Question

Counting by twos, write numbers starting from:
(a) 7786
(b) 4003.
Counting by fives, write numbers starting from:
(a) 3505
(b) 7913.

Answer 1

Hint: We express the increment of the given number by a fixed digit can be expressed by adding that number to the previous number. The addition is only applicable to the previous number to get the following number.

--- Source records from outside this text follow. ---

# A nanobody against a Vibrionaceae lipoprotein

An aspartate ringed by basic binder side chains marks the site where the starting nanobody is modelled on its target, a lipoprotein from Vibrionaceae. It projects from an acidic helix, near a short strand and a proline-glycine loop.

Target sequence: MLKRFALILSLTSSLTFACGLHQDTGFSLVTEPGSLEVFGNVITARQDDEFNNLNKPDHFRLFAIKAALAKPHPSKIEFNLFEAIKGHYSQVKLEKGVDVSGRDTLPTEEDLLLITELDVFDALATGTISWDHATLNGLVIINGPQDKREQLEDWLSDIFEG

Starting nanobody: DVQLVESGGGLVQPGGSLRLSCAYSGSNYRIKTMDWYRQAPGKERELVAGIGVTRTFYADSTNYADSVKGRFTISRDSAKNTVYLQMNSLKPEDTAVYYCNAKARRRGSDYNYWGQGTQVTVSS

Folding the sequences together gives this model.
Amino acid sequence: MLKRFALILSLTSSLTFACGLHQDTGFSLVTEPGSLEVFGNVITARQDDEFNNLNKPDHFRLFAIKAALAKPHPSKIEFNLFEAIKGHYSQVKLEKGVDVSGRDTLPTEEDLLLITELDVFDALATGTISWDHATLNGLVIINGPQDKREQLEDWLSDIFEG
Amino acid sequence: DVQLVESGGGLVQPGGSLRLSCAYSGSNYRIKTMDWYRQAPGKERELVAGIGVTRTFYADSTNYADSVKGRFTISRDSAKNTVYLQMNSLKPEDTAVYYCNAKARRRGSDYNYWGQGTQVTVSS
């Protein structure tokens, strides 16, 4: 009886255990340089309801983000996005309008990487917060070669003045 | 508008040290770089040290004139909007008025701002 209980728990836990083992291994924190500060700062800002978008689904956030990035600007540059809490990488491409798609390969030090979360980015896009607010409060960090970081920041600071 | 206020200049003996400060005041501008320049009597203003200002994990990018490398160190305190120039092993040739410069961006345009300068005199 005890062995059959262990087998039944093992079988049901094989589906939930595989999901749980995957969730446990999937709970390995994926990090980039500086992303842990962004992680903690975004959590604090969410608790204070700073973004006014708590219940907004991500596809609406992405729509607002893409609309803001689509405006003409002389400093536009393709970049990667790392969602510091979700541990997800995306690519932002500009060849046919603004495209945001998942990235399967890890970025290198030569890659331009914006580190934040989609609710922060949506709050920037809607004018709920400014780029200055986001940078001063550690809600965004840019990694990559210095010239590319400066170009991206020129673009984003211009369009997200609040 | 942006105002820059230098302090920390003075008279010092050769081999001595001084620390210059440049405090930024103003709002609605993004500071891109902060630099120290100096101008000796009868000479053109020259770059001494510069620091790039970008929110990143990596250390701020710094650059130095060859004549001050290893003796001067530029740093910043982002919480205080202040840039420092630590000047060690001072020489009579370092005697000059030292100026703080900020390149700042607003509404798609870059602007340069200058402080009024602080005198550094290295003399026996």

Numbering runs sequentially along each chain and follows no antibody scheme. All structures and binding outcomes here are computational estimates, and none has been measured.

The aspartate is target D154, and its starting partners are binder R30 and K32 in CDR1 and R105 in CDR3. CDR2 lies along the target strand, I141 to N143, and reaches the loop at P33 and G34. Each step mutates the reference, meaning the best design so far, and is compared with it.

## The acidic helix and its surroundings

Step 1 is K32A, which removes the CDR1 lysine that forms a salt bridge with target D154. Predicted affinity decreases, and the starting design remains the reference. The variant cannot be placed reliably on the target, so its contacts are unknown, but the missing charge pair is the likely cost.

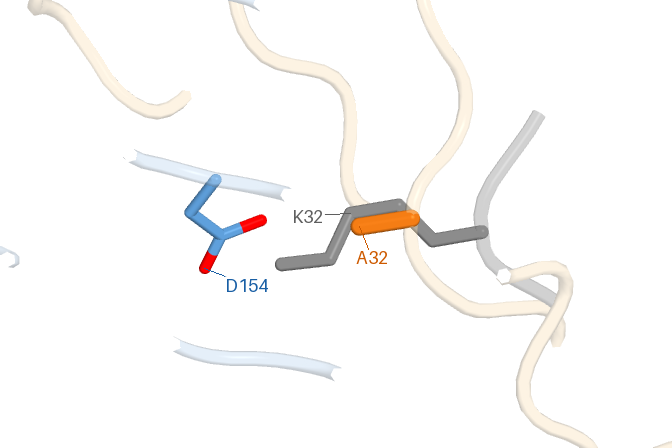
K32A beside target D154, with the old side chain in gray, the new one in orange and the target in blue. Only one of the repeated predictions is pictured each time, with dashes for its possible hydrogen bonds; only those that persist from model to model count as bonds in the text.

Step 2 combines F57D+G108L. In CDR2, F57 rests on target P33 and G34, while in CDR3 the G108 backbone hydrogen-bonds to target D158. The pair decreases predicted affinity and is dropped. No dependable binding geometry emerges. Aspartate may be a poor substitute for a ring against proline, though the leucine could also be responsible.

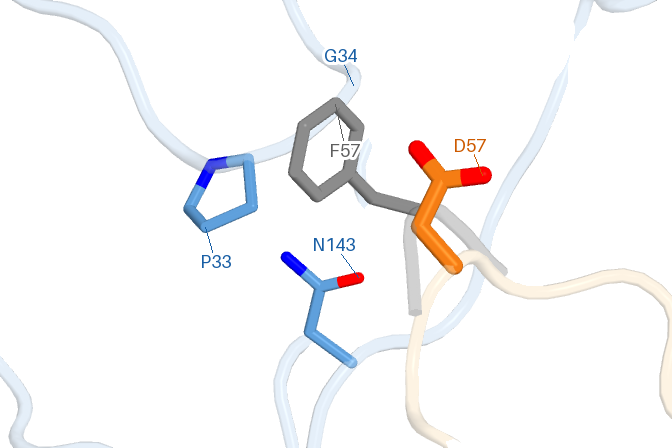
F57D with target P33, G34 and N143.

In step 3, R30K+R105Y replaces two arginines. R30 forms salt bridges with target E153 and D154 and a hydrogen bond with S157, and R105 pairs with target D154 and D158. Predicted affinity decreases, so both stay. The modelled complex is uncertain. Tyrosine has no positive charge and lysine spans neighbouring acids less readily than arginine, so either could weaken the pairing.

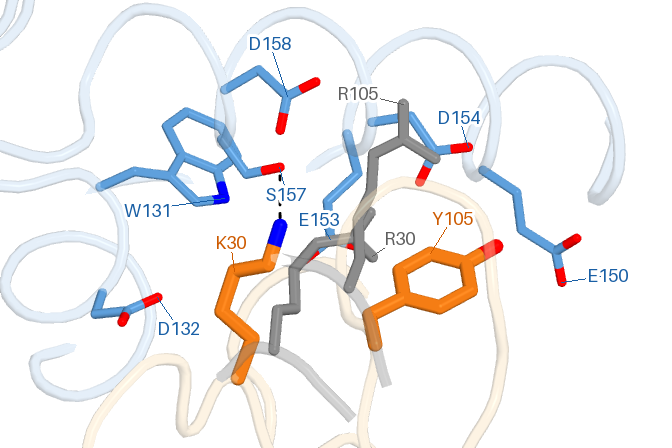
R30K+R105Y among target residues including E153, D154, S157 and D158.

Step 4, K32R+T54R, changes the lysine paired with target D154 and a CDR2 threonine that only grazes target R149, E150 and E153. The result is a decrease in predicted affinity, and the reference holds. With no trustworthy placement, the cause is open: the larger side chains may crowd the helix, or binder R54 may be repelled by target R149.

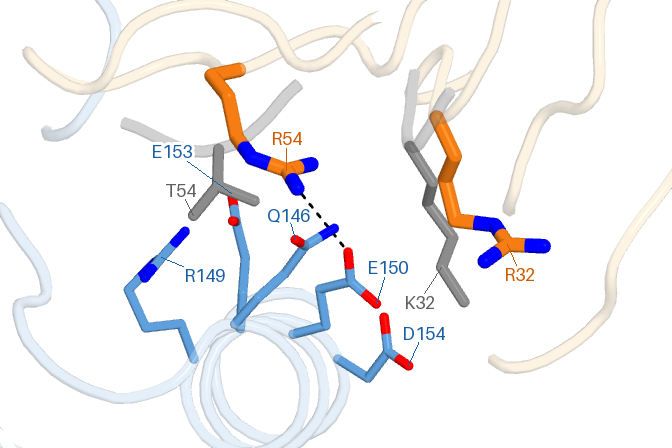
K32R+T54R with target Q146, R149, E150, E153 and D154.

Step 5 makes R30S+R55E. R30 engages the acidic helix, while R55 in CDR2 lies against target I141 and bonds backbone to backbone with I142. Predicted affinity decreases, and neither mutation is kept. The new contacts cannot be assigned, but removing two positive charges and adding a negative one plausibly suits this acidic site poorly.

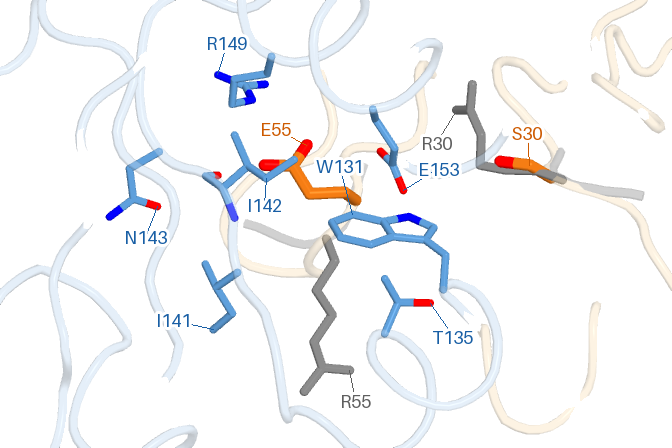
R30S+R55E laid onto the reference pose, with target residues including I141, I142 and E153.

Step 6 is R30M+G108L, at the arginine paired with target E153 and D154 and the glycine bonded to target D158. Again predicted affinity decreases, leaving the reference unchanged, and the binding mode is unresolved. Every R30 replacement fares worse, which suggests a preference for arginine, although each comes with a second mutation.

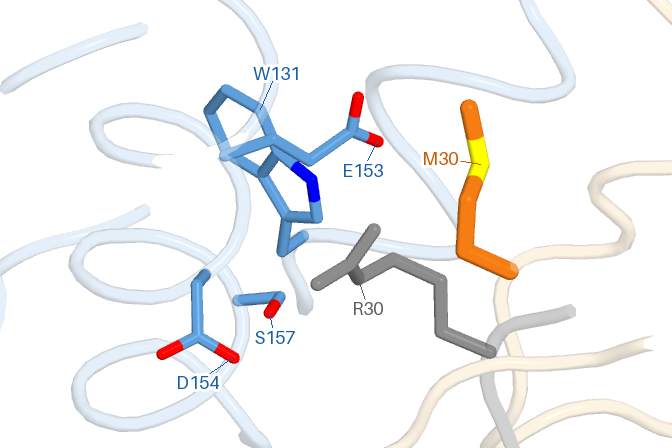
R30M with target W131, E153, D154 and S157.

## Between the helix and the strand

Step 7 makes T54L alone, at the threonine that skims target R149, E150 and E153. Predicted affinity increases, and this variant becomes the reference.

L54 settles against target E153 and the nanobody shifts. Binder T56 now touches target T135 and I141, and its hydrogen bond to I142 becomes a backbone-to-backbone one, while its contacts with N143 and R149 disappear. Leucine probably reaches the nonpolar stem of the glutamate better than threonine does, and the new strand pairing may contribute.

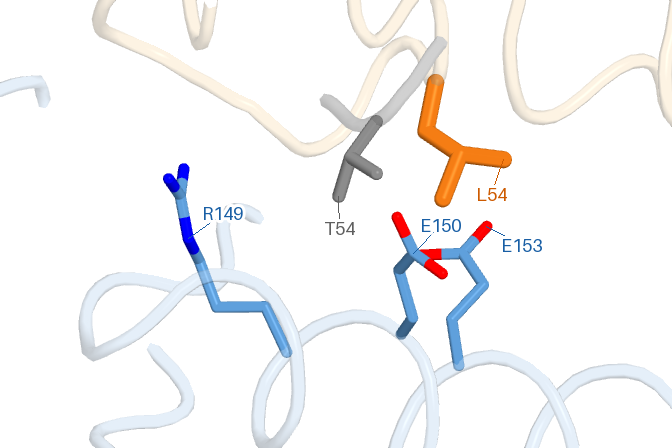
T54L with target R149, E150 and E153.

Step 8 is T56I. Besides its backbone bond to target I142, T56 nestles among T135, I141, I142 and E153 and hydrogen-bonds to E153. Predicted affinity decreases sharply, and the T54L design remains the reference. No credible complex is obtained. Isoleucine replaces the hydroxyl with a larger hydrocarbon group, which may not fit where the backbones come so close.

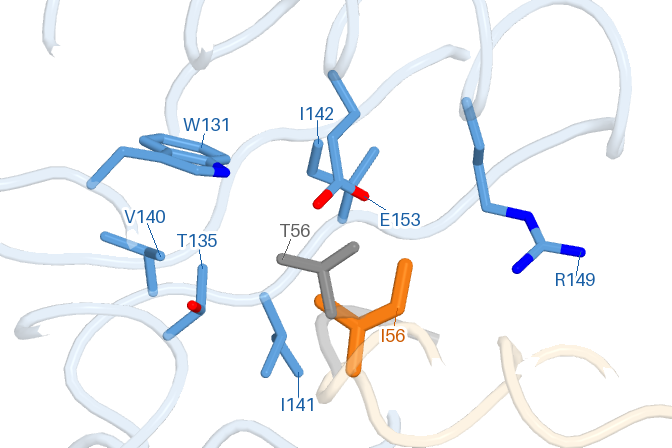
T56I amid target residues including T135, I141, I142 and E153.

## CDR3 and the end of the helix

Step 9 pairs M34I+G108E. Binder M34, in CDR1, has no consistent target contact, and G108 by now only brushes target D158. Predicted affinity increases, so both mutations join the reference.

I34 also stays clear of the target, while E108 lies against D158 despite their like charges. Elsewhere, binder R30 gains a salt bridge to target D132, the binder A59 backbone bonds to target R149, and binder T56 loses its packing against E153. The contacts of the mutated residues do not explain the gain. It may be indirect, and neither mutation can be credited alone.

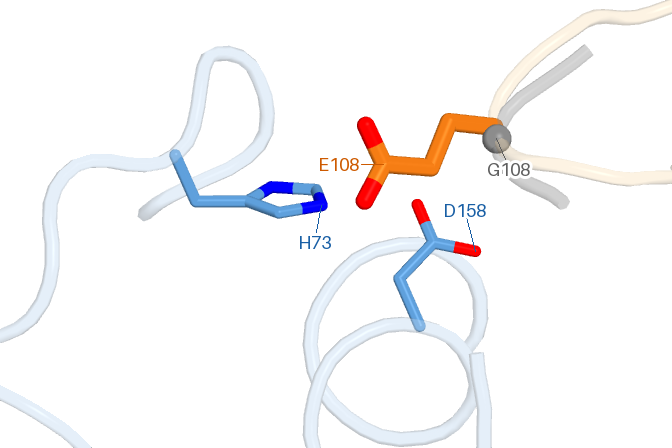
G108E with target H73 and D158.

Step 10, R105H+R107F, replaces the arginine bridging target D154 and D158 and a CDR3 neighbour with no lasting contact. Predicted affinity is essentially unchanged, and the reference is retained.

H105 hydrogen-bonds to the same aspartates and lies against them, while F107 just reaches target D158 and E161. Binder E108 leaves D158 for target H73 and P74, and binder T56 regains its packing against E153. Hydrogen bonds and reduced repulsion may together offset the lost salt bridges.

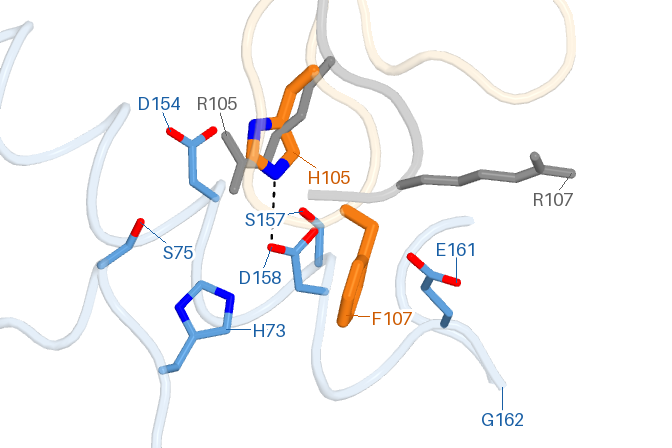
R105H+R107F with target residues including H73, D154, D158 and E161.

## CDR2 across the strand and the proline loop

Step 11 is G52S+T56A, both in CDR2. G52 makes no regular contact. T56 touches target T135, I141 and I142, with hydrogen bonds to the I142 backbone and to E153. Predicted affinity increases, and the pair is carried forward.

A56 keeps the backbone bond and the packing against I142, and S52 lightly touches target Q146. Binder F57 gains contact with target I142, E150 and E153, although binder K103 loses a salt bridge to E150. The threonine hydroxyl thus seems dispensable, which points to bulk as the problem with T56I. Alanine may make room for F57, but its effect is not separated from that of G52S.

Complete step by step solution:
We start counting by a fixed number by adding that number to the previous number.
Therefore, to get the count by twos starting from 7786, we need to keep adding 2.
So, the next numbers will be
$\begin{align}
  & 7786+2=7788 \\
 & 7788+2=7790 \\
 & 7790+2=7792 \\
 & ............. \\
\end{align}$
Similarly, to get the count by twos starting from 4003, we need to keep adding 2.
So, the next numbers will be
$\begin{align}
  & 4003+2=4005 \\
 & 4005+2=4007 \\
 & 4007+2=4009 \\
 & ............. \\
\end{align}$
Similarly, to get the count by fives starting from 3505, we need to keep adding 5.
So, the next numbers will be
$\begin{align}
  & 3505+5=3510 \\
 & 3510+5=3515 \\
 & 3515+5=3520 \\
 & ............. \\
\end{align}$
Similarly, to get the count by fives starting from 7913, we need to keep adding 5.
So, the next numbers will be
$\begin{align}
  & 7913+5=7918 \\
 & 7918+5=7923 \\
 & 7923+5=7928 \\
 & ............. \\
\end{align}$

Note: The new series of the numbers become an A.P. As the difference between the numbers is fixed the progression remains in series form. We express the terms as ${{t}_{n}}$, the ${{n}^{th}}$ term of the series.
The first term be ${{t}_{1}}$ and the common difference be $d$ where $d={{t}_{2}}-{{t}_{1}}={{t}_{3}}-{{t}_{2}}={{t}_{4}}-{{t}_{3}}$.
We can express the general term ${{t}_{n}}$ based on the first term and the common difference.
The formula being ${{t}_{n}}={{t}_{1}}+\left( n-1 \right)d$.